林惠珠冷眼看他急苦之情,心中一陣酸,便道:
「依我說,你一身血影功已經難有人可比擬,得不得達摩真經,也沒有什麼大關係,何苦那麼著急呢!」
其實,林惠珠自從在榆次客棧中偷聽了秦玉和柳媚深夜私語,已經知道他之慾得真經,全是為了柳媚,井非為了自己,她愛秦玉愛得如瘋似狂,自不願再將「達摩真經」拱手奉獻給柳媚,但她見秦玉那等急迫之情,又忍不住暗暗替他難過,便幽幽地問。
秦玉最是爽直,聽她這麼說,便率然答道:
「我欲奪得達摩真經,非為自己,實欲用它相贈媚兒,以酬她待我一番心意。」
林惠珠明知故問,但問出實情後,又拂然不悅,冷冷一哼,說道:
「啊,原來你這是為博美人歡心,那我倒犯不上夾在其中白受勞碌。」
秦玉把林惠珠看得和自己並無分別,皆因她一向順從自己,萬料不到她也會臨事推諉,和自己分起彼此來,徵得一怔,便會過意來,笑道:
「小珠,這就該怪你小氣了,媚兒對你也不錯,咱們彼此以誠相交,你怎麼說出這種俗話來?她的事還不就和你我的事一樣麼?」
林惠珠滿肚子委屈,聽了這話大不高興,冷冷說:
「她和你郎才女貌,知心已久,自然不由你不為她出死衛護,但我卻自知藏拙,不敢妄圖高攀她那種千嬌百媚傾國傾城的天仙美人,這份榮幸,我擔當不起。
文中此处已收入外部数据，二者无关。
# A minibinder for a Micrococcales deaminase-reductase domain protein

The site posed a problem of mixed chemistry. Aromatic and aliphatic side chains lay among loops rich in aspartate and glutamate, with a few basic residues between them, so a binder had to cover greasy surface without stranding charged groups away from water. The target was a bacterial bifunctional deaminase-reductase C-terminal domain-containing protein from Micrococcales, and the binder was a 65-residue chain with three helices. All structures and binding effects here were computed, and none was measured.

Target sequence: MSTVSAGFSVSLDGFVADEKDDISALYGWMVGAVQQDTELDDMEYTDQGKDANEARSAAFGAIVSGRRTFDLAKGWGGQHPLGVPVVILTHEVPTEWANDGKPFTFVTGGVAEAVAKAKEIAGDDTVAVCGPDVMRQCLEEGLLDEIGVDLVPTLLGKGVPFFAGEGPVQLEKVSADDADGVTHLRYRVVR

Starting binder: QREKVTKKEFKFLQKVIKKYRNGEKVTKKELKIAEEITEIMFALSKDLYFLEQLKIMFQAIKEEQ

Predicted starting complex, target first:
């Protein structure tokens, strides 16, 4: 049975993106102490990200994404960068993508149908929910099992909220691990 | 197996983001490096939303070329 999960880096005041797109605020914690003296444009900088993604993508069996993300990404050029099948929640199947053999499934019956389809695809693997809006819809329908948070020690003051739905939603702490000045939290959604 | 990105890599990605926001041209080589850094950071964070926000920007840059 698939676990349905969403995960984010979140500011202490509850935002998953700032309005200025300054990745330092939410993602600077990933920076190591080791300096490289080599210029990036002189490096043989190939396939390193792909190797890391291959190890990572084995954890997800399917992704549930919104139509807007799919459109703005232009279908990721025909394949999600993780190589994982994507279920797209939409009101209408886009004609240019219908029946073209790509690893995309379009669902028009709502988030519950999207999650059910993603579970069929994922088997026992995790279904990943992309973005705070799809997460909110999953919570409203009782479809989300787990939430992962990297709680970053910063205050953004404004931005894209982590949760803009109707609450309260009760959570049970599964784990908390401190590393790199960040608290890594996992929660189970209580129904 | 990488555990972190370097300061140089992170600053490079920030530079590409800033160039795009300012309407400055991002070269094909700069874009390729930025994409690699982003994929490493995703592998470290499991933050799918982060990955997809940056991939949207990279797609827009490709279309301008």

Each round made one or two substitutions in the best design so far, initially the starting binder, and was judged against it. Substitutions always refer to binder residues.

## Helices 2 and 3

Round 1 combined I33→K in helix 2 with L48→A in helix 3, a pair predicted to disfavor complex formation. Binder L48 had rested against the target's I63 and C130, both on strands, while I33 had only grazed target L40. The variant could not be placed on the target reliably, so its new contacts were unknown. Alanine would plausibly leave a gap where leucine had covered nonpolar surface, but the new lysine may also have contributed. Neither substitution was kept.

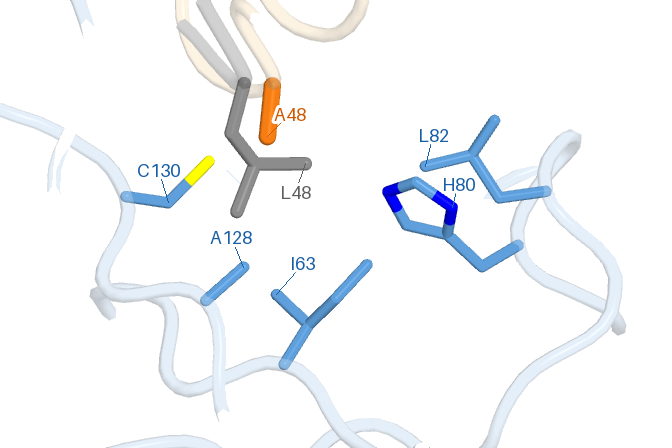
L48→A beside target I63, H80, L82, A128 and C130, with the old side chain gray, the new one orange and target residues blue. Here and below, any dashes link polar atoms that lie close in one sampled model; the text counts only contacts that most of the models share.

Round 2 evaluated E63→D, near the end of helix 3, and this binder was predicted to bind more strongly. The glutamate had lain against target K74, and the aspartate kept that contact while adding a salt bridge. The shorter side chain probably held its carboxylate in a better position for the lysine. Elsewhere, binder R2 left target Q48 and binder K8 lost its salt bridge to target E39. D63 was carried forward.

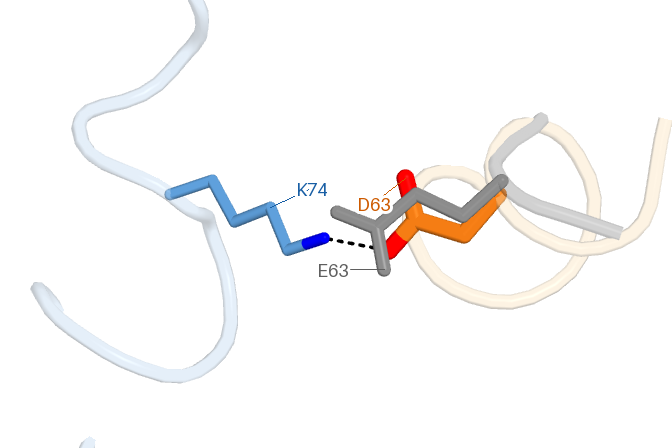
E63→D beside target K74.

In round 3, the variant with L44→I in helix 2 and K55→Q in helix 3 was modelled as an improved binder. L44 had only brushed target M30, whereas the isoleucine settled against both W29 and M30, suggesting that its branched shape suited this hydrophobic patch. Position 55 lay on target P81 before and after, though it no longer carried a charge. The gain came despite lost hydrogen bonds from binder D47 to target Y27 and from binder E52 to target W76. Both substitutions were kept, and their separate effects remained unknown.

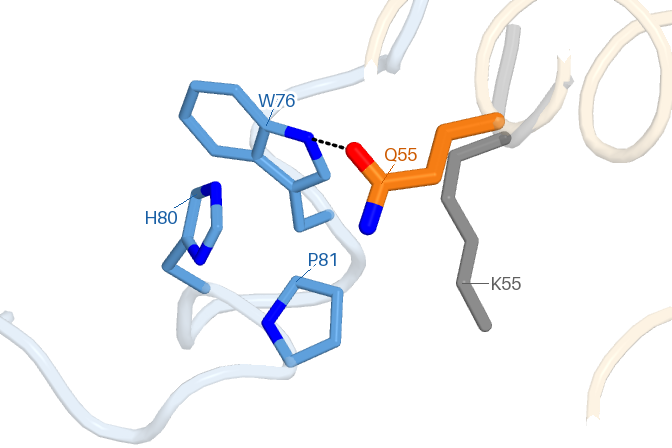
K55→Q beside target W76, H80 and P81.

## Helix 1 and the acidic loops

」
說著,怒匆匆一轉身,似欲負氣離去。
秦玉大急,忙叫:
「小珠,小珠,你別走,聽我還有話說。」
林惠珠立定身子,但頭也不回,冷冰冰地說道:
「還有什麼話,請說吧!」
秦玉心裡好生難過,情緒一陣激動,又牽引著內腑傷勢,喘息了半晌,反而一句話也說不出來,林惠珠等了一會,見他並沒有話說,只當他還在氣忿自己不肯為媚兒出力奪經,一橫心,昂首向前便走……。
但她剛舉步行了兩步,陡然間,前面「嘩啦啦」一聲響,一股強烈的光柱激射而入,同時,騰吼的飛瀑聲也隨著強光鑽進來,「雙頭蠍子」鮑充的聲音在叫:
「大哥,是這裡了,你瞧這不是暗門是什麼?」
林惠珠倏吃一驚,翻腕撤劍,疾退了兩步,擋著重傷臥地的秦玉,滿臉神情又急又怕,蓋因這巨佛空腹唯一齣入口就是這「趾蓋暗門」,要是被歐陽旬等堵住,自己雙拳難敵,秦玉又負傷無法動彈,那不是隻有死路一條了嗎?
她凝神橫劍待敵,心裡風車似急思脫身之計,顯得呼吸匆迫,神情激動。